- Royal coat of arms of the United Kingdom

High Court Judge
- In office 1978–1995
- Monarch: Elizabeth II

Personal details
- Born: 15 February 1923
- Died: 6 April 2014 (Aged 91) Harpenden, United Kingdom
- Children: 5
- Education: St George's School, Harpenden
- Alma mater: Exeter College, Oxford
- Occupation: Judge
- Profession: Barrister

= Maurice Drake =

British judge (1923–2014)

Sir Frederick Maurice Drake, DFC (15 February 1923 – 6 April 2014) was a judge of the High Court of England and Wales who presided over several high-profile defamation cases in the 1990s including: Taylforth v News Group (1994) and Donovan v The Face (1993).

==Early life==
Drake was the son of a wool merchant and was educated at St George's School, Harpenden, Hertfordshire, before service in the Royal Air Force (RAF) during the Second World War as a navigator, initially with 96 Squadron but soon after with 255 Squadron.

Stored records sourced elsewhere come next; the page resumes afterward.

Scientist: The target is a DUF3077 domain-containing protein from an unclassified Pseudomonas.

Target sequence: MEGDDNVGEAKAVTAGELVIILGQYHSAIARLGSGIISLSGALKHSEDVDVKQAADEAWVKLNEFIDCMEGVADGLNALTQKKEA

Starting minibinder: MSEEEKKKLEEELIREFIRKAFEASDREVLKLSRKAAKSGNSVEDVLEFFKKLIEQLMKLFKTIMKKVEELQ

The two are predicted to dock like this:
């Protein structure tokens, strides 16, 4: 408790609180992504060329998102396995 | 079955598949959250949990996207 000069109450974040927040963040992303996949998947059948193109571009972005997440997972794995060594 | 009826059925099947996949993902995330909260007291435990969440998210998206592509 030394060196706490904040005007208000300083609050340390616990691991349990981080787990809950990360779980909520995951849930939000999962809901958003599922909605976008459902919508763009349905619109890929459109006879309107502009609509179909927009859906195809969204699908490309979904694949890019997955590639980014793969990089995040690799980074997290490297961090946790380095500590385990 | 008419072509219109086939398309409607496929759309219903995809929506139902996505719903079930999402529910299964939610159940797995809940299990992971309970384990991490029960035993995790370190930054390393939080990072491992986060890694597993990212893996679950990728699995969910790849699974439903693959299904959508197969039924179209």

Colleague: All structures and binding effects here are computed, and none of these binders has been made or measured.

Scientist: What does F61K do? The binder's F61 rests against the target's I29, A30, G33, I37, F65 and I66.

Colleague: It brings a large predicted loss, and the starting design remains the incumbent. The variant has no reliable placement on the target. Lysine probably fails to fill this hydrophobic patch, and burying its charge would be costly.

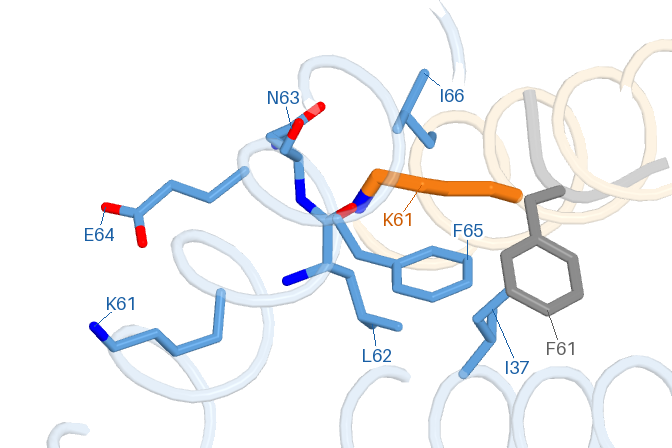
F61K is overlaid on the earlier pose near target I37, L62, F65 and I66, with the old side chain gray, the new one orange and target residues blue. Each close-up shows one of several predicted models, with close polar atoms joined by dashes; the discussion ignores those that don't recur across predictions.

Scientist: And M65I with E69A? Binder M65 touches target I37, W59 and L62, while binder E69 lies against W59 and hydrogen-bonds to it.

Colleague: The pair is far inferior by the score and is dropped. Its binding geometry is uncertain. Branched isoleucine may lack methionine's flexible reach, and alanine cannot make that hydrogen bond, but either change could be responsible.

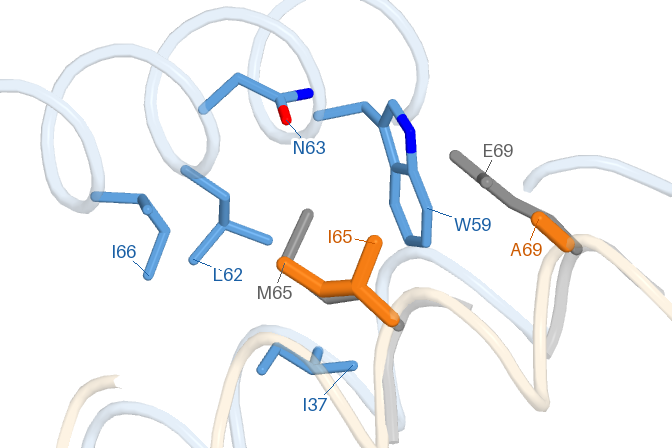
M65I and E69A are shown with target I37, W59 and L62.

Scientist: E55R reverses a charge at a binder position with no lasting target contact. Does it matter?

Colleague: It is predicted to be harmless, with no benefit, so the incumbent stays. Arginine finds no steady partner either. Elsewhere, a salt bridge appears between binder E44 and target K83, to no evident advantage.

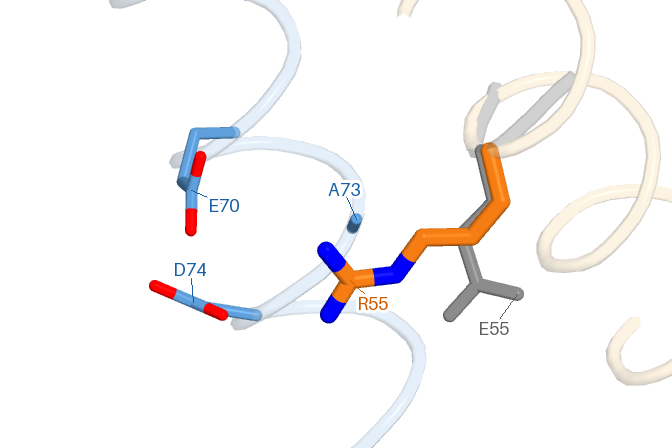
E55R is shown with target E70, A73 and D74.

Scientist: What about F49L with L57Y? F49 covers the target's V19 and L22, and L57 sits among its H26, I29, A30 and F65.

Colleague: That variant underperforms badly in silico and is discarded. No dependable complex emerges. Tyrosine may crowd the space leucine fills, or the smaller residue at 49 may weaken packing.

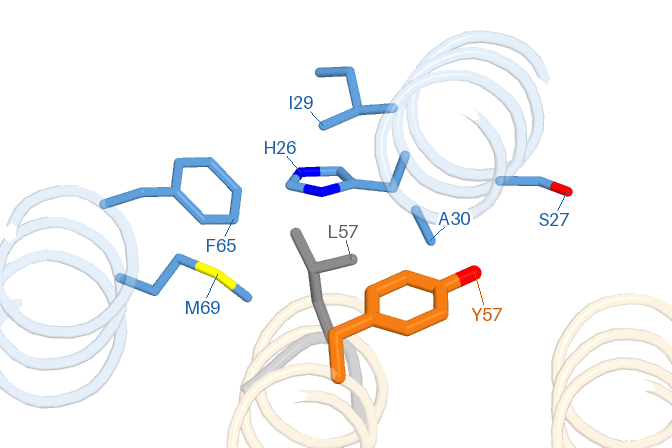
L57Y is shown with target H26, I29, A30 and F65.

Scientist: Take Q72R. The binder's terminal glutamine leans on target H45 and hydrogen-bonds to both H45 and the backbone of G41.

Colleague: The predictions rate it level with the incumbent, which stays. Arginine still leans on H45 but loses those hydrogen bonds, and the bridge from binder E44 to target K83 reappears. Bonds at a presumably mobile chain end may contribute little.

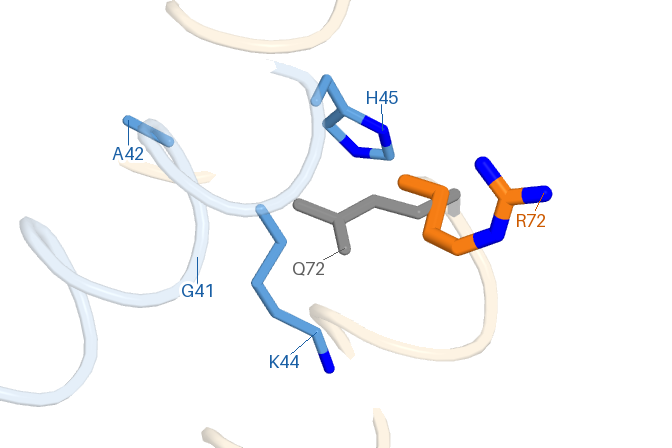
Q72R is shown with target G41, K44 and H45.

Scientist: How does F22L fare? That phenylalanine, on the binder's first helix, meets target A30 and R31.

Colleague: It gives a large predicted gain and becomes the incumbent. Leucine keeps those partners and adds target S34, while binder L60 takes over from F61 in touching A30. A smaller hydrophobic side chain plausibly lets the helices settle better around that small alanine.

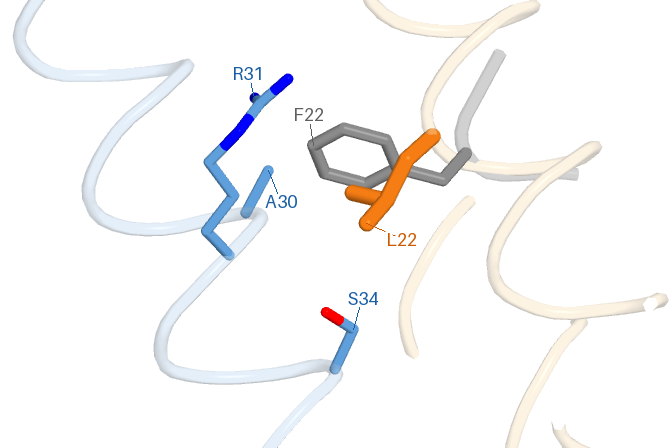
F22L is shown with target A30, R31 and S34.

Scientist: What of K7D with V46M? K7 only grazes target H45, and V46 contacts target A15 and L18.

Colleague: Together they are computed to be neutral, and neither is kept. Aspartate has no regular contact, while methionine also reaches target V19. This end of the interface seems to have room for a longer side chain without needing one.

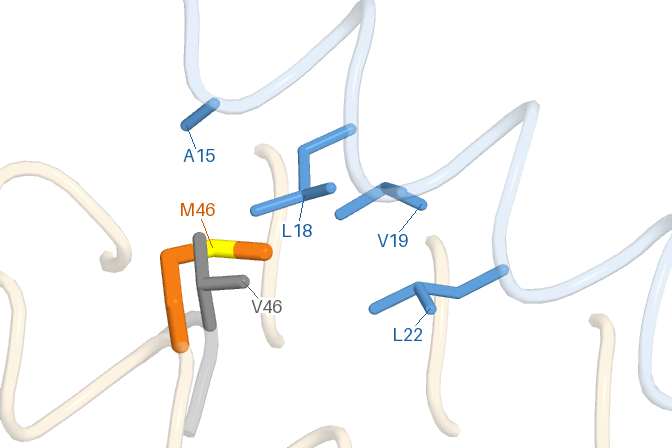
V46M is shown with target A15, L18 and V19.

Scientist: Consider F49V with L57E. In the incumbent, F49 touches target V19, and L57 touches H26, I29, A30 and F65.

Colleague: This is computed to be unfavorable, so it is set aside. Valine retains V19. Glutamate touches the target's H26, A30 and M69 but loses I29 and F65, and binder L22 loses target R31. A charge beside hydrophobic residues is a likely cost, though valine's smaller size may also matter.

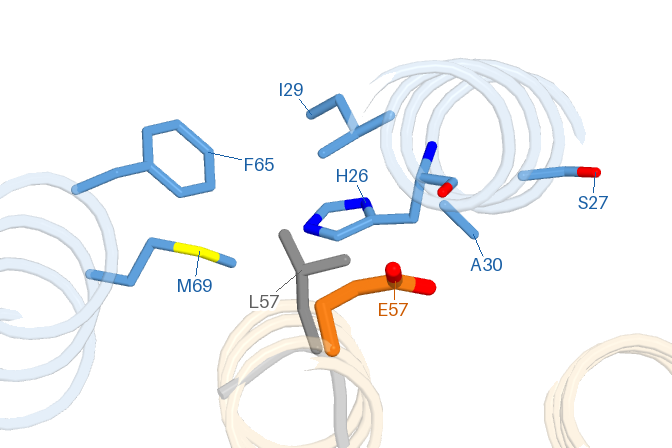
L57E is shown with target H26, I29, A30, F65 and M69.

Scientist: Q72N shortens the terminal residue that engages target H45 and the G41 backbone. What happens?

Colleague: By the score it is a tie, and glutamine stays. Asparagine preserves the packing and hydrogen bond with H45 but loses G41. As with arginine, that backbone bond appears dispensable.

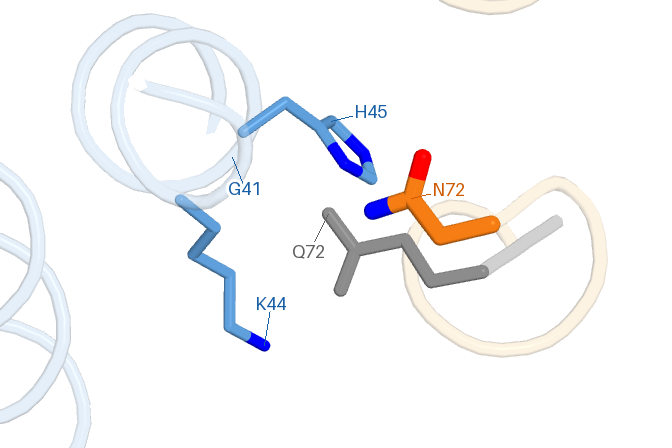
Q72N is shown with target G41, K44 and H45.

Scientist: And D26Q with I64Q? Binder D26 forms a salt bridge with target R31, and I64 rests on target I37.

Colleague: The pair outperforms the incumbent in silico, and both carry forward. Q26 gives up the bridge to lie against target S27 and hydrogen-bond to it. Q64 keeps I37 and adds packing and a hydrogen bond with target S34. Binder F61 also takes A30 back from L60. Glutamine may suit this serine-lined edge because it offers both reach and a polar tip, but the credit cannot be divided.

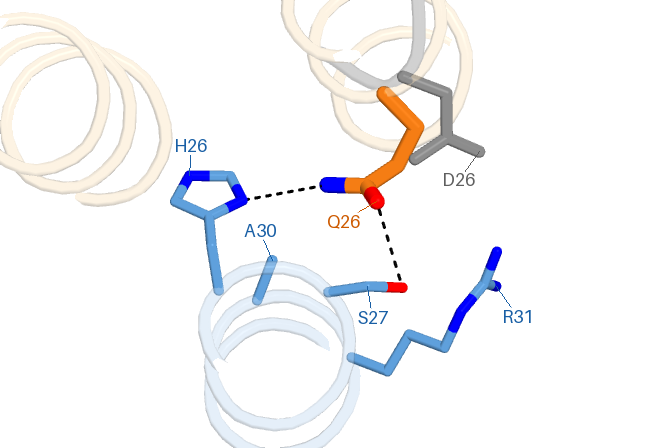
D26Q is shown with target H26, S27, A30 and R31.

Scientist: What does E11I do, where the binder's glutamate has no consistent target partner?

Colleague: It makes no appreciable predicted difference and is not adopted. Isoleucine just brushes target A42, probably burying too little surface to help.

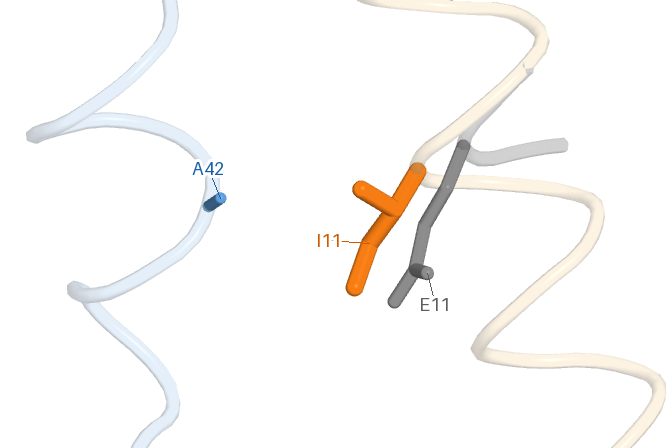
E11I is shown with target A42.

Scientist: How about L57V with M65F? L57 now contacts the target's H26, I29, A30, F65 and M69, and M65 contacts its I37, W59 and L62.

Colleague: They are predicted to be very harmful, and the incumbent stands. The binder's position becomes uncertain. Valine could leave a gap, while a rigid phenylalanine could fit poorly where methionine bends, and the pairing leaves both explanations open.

Whilst with 255, Drake flew night patrols in Bristol Beaufighter aircraft over Africa and Italy and was awarded the Distinguished Flying Cross following a number of successes against enemy aircraft.

==Career==
Following the end of the war, Drake completed studies at Exeter College, Oxford in jurisprudence. He was called to the Bar at Lincoln's Inn in 1950, joining 4 Paper Buildings (later Hailsham Chambers), in Inner Temple. Drake later took silk. He was appointed a High Court Judge of the Queen’s Bench Division in 1978 where one of his first cases was the murder of Carl Bridgewater. The conviction was overturned in 1997.

As a High Court judge, Drake presided over several high-profile defamation cases in the 1990s including: Donovan v The Face (1993) and Taylforth v News Group (1994). In Gordon Angelsea v Observer, he admitted he had been a Freemason since the 1940s. In 1993, he granted an injunction to Princess Diana to prevent the publication of photographs taken without her consent whilst she was exercising.

In 1991, Drake succeeded Sir Michael Davies as the judge in charge of the jury list. Following retirement in 1995, he continued to hear occasional cases. In 1996, he agreed to stand aside from a trial because he was a Freemason. He served as Treasurer of Lincoln's Inn in 1997. He also served as the mayor of St Albans.